The Journal said the move had been in the works before the I.A.P.E. union sent the letter. “Conversations about Gerry’s move to Opinion have been underway for some time,” a spokeswoman said in an emailed statement. “His new, expanded role will include podcasts and other projects.” Mr. Baker did not immediately reply to a request for comment.
The I.A.P.E.’s letter was addressed to Matt Murray, Mr. Baker’s successor as editor in chief, and Almar Latour, who last month was named publisher of The Journal and the chief executive of its parent company, Dow Jones, which is part of Rupert Murdoch’s media empire.
The letter singled out a May 15 column by Mr. Baker headlined “The Often Distorted Reality of Hate Crime in America.” He led it with a description of the murder of Ahmaud Arbery, a black man who was shot while jogging in Georgia after he was pursued by white men, a killing that was captured on video.

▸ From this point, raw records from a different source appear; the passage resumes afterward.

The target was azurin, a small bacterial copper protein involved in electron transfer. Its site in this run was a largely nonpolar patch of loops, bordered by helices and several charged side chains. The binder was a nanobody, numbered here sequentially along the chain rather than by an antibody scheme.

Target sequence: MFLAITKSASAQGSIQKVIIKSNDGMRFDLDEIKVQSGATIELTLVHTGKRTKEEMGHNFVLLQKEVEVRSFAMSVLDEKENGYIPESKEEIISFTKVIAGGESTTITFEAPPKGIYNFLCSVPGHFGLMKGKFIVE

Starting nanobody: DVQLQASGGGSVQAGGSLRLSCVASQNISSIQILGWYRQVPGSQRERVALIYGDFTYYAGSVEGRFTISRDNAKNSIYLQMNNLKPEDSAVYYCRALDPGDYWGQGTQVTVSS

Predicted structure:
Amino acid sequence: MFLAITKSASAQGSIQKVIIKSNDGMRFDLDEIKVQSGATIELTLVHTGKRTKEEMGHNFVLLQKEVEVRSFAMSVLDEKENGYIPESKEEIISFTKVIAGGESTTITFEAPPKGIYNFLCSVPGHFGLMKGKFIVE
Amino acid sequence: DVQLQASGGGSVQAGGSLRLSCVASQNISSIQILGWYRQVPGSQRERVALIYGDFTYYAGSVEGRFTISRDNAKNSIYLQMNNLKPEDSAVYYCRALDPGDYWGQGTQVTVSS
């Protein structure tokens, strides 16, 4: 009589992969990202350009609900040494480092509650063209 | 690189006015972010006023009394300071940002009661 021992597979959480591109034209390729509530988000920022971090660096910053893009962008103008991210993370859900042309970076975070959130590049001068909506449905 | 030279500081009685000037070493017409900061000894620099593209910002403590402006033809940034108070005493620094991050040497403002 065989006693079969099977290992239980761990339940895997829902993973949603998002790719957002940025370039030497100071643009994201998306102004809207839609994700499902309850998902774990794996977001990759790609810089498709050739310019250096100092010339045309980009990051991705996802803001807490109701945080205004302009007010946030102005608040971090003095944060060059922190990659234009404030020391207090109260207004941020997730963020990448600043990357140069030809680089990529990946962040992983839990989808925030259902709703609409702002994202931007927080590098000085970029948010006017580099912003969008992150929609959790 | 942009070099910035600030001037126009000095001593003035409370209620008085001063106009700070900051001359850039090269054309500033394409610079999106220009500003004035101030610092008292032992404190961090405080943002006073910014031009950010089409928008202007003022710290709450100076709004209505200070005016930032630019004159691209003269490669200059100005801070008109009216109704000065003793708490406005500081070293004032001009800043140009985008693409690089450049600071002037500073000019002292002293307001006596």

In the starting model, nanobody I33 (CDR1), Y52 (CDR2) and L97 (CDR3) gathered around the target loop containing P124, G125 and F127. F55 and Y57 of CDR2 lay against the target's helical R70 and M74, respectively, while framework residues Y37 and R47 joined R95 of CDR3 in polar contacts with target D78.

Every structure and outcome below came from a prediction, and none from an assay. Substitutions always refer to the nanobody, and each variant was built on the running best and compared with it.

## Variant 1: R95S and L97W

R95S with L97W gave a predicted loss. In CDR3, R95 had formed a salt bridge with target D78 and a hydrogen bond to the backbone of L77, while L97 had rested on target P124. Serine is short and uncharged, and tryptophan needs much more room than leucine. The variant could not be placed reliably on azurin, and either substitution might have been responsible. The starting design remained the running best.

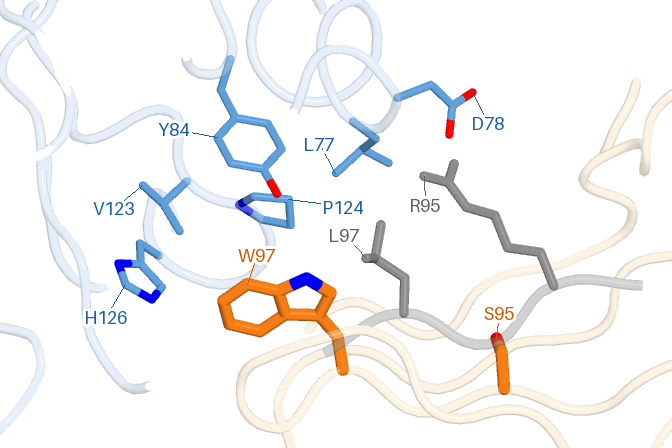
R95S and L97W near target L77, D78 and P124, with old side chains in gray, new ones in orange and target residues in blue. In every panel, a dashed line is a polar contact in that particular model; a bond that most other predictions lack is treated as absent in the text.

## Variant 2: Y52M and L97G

The I.A.P.E. criticized the column, saying it “posits the highly controversial argument that black people commit more hate crimes than white people” and adding that to “‘prove’ that he uses only his own single weighted statistical calculation, with no attribution or context from experts either to support the idea or provide contrary views.” The letter also flagged several posts from Mr. Baker’s Twitter account that, it said, violated the paper’s social media policy.
The British-born, Oxford-educated Mr. Baker led The Journal at a time when its staff produced an award-winning investigation that exposed fraudulent claims by the health care tech company Theranos. On his watch, the paper was also at the forefront of reporting on payments involving President Trump and women who said they had once had sexual relationships with him.